### PROBLEM
In the entries that follow, how many lines hold the string "laid"? Give only that number.

************

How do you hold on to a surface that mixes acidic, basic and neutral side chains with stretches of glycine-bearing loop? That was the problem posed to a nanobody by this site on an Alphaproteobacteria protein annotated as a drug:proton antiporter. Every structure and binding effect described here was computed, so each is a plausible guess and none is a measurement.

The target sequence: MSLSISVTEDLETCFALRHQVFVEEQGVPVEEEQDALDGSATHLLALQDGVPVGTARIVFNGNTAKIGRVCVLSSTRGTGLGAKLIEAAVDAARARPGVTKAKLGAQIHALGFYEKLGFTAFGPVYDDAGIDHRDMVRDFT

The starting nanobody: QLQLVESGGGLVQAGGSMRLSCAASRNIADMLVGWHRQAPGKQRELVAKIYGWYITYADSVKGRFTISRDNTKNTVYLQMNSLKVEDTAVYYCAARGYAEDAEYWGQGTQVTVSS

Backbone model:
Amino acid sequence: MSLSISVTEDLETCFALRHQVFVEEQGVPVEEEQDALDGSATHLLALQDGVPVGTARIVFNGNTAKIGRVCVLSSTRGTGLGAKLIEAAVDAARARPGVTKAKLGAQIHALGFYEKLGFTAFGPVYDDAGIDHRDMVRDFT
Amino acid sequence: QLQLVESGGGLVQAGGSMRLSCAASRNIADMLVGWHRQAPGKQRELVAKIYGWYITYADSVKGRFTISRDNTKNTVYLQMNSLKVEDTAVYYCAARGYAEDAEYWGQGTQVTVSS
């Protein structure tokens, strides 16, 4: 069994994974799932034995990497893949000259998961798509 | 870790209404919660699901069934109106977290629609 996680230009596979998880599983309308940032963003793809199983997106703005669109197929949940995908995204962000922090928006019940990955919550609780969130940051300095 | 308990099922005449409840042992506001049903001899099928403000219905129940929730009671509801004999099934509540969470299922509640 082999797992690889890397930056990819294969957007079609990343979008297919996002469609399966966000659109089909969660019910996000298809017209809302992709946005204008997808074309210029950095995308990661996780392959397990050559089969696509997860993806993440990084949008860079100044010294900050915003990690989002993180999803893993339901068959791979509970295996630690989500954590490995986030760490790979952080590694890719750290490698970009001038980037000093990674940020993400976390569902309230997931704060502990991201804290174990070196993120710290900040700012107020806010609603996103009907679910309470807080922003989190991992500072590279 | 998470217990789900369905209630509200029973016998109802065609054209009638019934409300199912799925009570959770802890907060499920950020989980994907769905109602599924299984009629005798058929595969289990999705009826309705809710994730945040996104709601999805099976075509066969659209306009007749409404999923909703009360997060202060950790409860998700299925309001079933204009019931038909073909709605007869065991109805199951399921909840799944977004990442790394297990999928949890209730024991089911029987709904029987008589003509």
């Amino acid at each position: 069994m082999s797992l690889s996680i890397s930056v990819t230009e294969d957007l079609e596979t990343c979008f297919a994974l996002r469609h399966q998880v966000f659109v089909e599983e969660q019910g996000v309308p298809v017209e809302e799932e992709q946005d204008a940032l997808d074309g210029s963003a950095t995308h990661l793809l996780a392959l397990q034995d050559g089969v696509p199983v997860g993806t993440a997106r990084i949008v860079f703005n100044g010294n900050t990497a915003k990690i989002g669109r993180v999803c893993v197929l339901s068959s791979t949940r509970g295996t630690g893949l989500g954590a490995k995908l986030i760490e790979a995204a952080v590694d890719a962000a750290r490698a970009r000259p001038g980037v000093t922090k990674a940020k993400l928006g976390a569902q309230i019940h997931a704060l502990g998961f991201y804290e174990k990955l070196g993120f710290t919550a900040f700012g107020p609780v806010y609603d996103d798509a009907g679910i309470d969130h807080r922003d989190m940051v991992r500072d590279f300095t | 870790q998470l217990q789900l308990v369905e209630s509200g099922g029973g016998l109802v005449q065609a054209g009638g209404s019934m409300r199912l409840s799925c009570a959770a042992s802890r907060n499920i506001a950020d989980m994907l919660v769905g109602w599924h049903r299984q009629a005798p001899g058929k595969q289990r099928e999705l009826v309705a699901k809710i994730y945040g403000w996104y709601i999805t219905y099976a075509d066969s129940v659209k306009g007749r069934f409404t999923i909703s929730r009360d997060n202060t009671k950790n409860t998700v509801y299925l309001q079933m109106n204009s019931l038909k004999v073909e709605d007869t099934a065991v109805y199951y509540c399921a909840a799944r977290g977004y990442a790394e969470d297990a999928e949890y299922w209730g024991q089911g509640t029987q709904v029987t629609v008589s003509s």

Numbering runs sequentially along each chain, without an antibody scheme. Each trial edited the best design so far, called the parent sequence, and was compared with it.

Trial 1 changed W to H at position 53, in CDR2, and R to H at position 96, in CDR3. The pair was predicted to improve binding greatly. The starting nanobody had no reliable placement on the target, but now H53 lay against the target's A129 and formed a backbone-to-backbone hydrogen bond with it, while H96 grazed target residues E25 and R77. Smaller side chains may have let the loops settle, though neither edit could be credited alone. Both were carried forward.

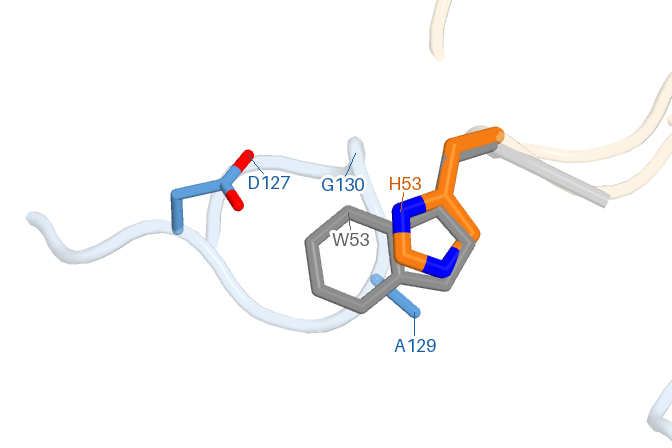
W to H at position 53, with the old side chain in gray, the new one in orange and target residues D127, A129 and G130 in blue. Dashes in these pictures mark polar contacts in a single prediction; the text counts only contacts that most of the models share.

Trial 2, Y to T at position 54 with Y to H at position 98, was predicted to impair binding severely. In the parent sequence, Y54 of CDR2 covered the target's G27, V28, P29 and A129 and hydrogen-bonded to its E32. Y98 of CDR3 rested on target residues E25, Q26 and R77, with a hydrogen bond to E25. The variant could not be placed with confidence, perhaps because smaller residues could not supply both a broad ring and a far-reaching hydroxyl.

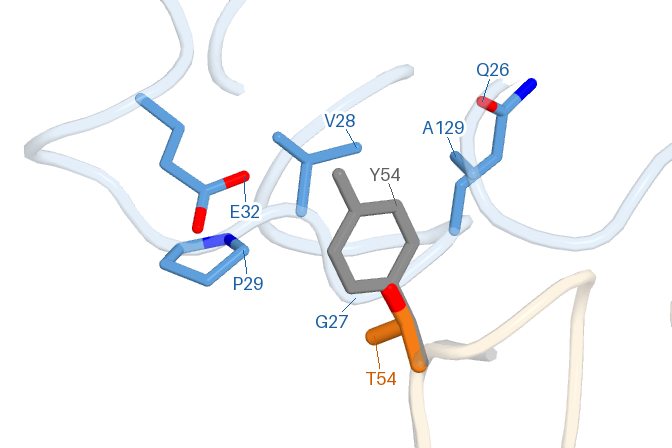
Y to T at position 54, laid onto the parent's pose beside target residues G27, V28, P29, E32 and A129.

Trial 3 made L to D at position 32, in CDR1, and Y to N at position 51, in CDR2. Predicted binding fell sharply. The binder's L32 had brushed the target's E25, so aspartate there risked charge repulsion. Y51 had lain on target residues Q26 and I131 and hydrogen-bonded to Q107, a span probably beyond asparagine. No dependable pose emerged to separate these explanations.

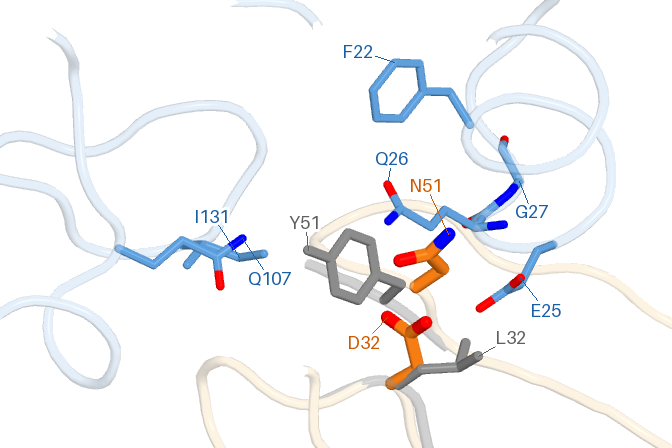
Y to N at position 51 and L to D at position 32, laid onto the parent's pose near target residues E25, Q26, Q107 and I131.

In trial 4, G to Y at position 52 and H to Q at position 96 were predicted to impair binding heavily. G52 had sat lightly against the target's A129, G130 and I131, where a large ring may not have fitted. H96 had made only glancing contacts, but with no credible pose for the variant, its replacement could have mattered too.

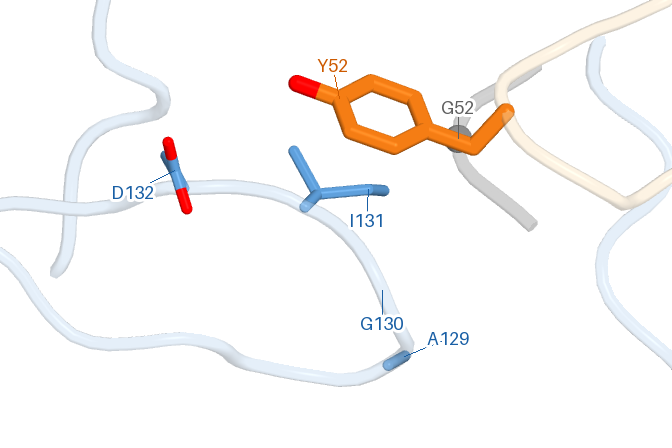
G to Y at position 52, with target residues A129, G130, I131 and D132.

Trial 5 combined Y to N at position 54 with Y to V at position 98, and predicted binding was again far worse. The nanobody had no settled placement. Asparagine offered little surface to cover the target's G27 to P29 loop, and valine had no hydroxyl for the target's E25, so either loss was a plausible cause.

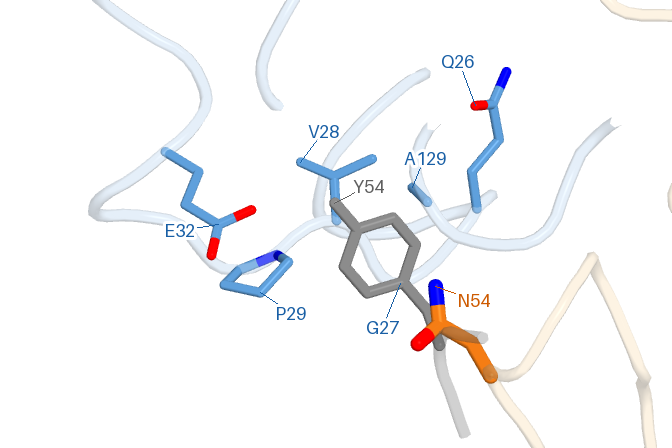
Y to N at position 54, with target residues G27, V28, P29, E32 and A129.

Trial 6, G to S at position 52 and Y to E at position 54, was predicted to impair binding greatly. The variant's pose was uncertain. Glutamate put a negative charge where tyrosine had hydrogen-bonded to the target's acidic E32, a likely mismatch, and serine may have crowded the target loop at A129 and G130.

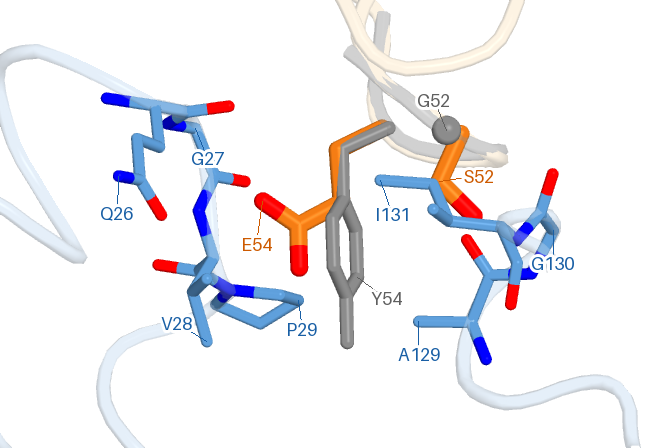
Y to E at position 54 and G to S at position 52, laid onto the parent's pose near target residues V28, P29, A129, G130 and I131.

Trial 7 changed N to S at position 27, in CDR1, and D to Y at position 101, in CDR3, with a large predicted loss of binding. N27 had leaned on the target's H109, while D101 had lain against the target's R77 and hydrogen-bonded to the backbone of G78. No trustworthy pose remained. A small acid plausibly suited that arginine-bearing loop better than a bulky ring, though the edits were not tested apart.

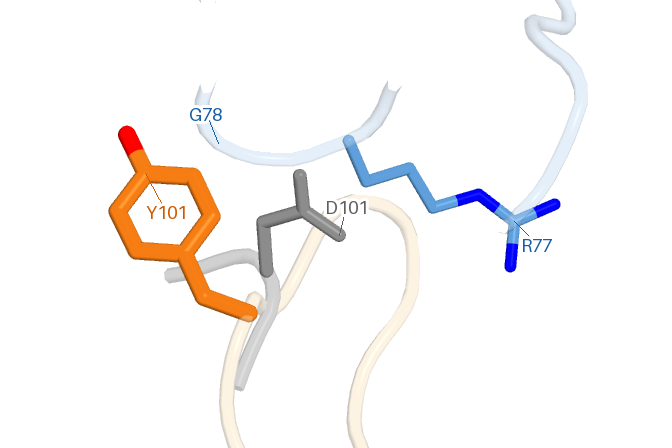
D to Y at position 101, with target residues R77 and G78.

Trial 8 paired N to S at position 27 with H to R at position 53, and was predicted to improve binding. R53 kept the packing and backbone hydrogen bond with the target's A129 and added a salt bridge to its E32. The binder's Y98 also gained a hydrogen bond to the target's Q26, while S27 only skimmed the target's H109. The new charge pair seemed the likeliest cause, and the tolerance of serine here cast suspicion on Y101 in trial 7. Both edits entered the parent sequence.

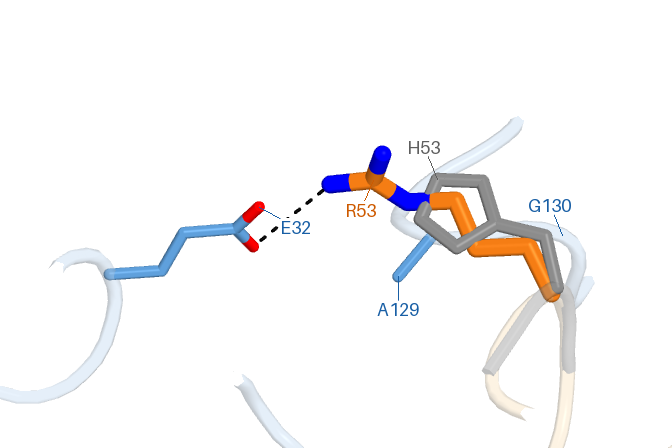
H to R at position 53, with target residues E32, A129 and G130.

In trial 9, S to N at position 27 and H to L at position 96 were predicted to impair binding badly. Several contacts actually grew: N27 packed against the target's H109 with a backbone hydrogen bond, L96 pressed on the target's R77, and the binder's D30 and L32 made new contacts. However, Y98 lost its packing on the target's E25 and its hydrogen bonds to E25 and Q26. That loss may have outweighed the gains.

************

### ANSWER BOX
3